Sus ojos recorrieron mi traje. “Pareces cansado.”

“Quince años de crianza de los hijos hacen eso.”

Harry se movió detrás de ella.

La sonrisa de Maya se tensó. —No empieces hoy.

“No tenía pensado hacerlo.”

“Esta es la boda de Adele.”

“Lo sé. Por eso estoy aquí.”

Su mirada se aguzó. “Siempre has sido bueno para aparentar nobleza”.

Apreté la mandíbula.

Adele me miró por encima del hombro de Maya.

Aún no.

Así que me tragué la respuesta que quería dar.

La ceremonia comenzó poco después.
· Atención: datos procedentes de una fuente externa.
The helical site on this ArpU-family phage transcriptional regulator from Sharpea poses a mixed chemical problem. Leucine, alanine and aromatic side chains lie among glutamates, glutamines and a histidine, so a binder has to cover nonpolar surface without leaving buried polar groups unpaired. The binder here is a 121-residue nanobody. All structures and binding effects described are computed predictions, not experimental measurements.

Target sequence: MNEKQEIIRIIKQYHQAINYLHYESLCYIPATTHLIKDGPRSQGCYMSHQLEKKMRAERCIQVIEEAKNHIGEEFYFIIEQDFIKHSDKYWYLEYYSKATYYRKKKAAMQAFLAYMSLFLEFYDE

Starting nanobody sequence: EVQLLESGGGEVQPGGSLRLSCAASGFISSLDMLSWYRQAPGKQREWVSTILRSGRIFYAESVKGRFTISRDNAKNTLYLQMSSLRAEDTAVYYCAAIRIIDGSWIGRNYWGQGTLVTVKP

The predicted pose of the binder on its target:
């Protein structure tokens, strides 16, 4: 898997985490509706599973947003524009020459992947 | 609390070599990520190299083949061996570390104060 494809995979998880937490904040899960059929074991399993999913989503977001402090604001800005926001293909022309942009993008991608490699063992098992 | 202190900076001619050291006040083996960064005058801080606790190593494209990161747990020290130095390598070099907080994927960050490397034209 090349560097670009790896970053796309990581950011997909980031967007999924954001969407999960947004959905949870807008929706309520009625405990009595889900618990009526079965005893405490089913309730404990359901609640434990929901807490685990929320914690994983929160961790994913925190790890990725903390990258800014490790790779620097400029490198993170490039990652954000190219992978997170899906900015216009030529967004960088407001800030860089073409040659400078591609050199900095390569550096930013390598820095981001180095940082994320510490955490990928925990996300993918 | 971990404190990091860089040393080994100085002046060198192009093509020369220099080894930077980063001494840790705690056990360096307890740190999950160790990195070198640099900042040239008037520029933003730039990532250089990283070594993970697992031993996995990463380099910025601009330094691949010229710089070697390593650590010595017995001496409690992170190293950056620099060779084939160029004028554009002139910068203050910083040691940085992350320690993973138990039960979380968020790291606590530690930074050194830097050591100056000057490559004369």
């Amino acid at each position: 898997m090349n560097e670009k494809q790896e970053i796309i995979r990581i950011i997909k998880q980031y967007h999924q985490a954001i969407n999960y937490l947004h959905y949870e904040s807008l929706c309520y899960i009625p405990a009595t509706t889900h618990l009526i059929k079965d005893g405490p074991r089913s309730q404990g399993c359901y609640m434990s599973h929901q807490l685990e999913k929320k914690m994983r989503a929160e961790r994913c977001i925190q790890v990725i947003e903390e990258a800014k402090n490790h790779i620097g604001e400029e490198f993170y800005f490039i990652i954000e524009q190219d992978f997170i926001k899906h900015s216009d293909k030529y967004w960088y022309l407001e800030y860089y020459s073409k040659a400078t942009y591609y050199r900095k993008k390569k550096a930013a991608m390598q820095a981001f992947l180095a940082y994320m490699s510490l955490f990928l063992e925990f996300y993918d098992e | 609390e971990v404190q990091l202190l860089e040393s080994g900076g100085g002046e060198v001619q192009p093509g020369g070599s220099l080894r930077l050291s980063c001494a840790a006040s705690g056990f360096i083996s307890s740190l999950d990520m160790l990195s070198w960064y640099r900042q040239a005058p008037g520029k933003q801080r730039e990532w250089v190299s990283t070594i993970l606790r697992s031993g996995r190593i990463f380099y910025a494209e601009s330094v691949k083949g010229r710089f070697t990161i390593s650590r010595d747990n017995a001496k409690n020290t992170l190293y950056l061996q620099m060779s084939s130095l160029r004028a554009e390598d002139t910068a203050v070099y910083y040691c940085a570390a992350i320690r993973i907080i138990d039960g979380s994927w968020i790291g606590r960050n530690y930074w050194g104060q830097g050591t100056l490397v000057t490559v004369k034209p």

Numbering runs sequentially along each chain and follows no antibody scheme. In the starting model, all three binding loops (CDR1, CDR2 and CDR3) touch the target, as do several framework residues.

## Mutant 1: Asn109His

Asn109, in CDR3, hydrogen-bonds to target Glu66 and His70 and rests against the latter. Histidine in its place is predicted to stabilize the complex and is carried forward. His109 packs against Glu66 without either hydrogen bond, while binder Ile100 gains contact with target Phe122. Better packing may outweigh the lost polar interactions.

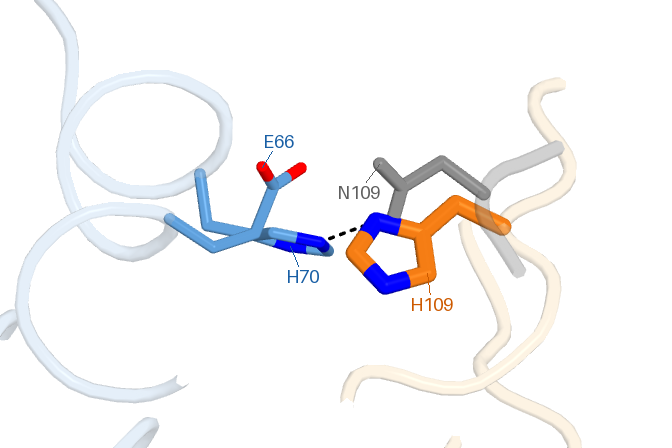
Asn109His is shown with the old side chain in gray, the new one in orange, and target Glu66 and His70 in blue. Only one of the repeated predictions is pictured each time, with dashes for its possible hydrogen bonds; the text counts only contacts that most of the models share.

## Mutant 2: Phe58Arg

Adele entrelazó su brazo con el mío y, por un instante, volví a ver a la chica en las escaleras.

—Me estás apretando la mano, papá —susurró ella.

Las puertas se abrieron y todos se pusieron de pie.

Cuando llegamos hasta Jerome, miró a Adele como si comprendiera lo que ella había sobrevivido sin necesidad de que se lo explicara.

El oficiante preguntó quién la había presentado.

Abrí la boca.

Adele me apretó el brazo. “El hombre que me crió sí lo hace”.

La habitación murmuró.

Le di un beso en la mejilla y me aparté.

Maya ya no sonreía.

Durante una hora, dejé que la boda siguiera siendo hermosa. Jerome lloró antes que Adele. Mia lloró con ambos. Lucille le ofreció un pañuelo sin apartar la vista de Maya.

Entonces oí a Maya cerca de la familia de Harry.

“Quería estar allí”, dijo. “Por supuesto que sí. Pero Robert lo complicó todo”.

Harry asintió. “Maya lo intentó durante años. Él mantuvo a las chicas aisladas”.

Una mujer que estaba a su lado me miró fijamente.

Maya suspiró. “No sabes lo que significa para una madre estar separada de sus bebés ”.

Dejé mi vaso de agua sobre la mesa.

Penélope apareció a mi lado. “Papá”.

Los ojos de Mia estaban húmedos. —Por favor, dime que oíste eso.

“Lo oí.”

La voz de Lucille era baja. “Di la palabra.”

Piper susurró: “Aquí no. Por favor.”

Shannon solo miraba fijamente a Maya.

Di un paso adelante.

Adele me tocó el brazo.

“Todavía no, papá.”

“Está mintiendo sobre todos nosotros.”

“Entonces, ¿por qué esperar?”

Adele miró hacia la caja blanca que estaba cerca de la mesa de regalos.

“Porque esta vez, no vamos a responder a una mentira con ira. Vamos a responder con pruebas.”

Al otro lado de la habitación, Maya se reía como si estuviera ganando.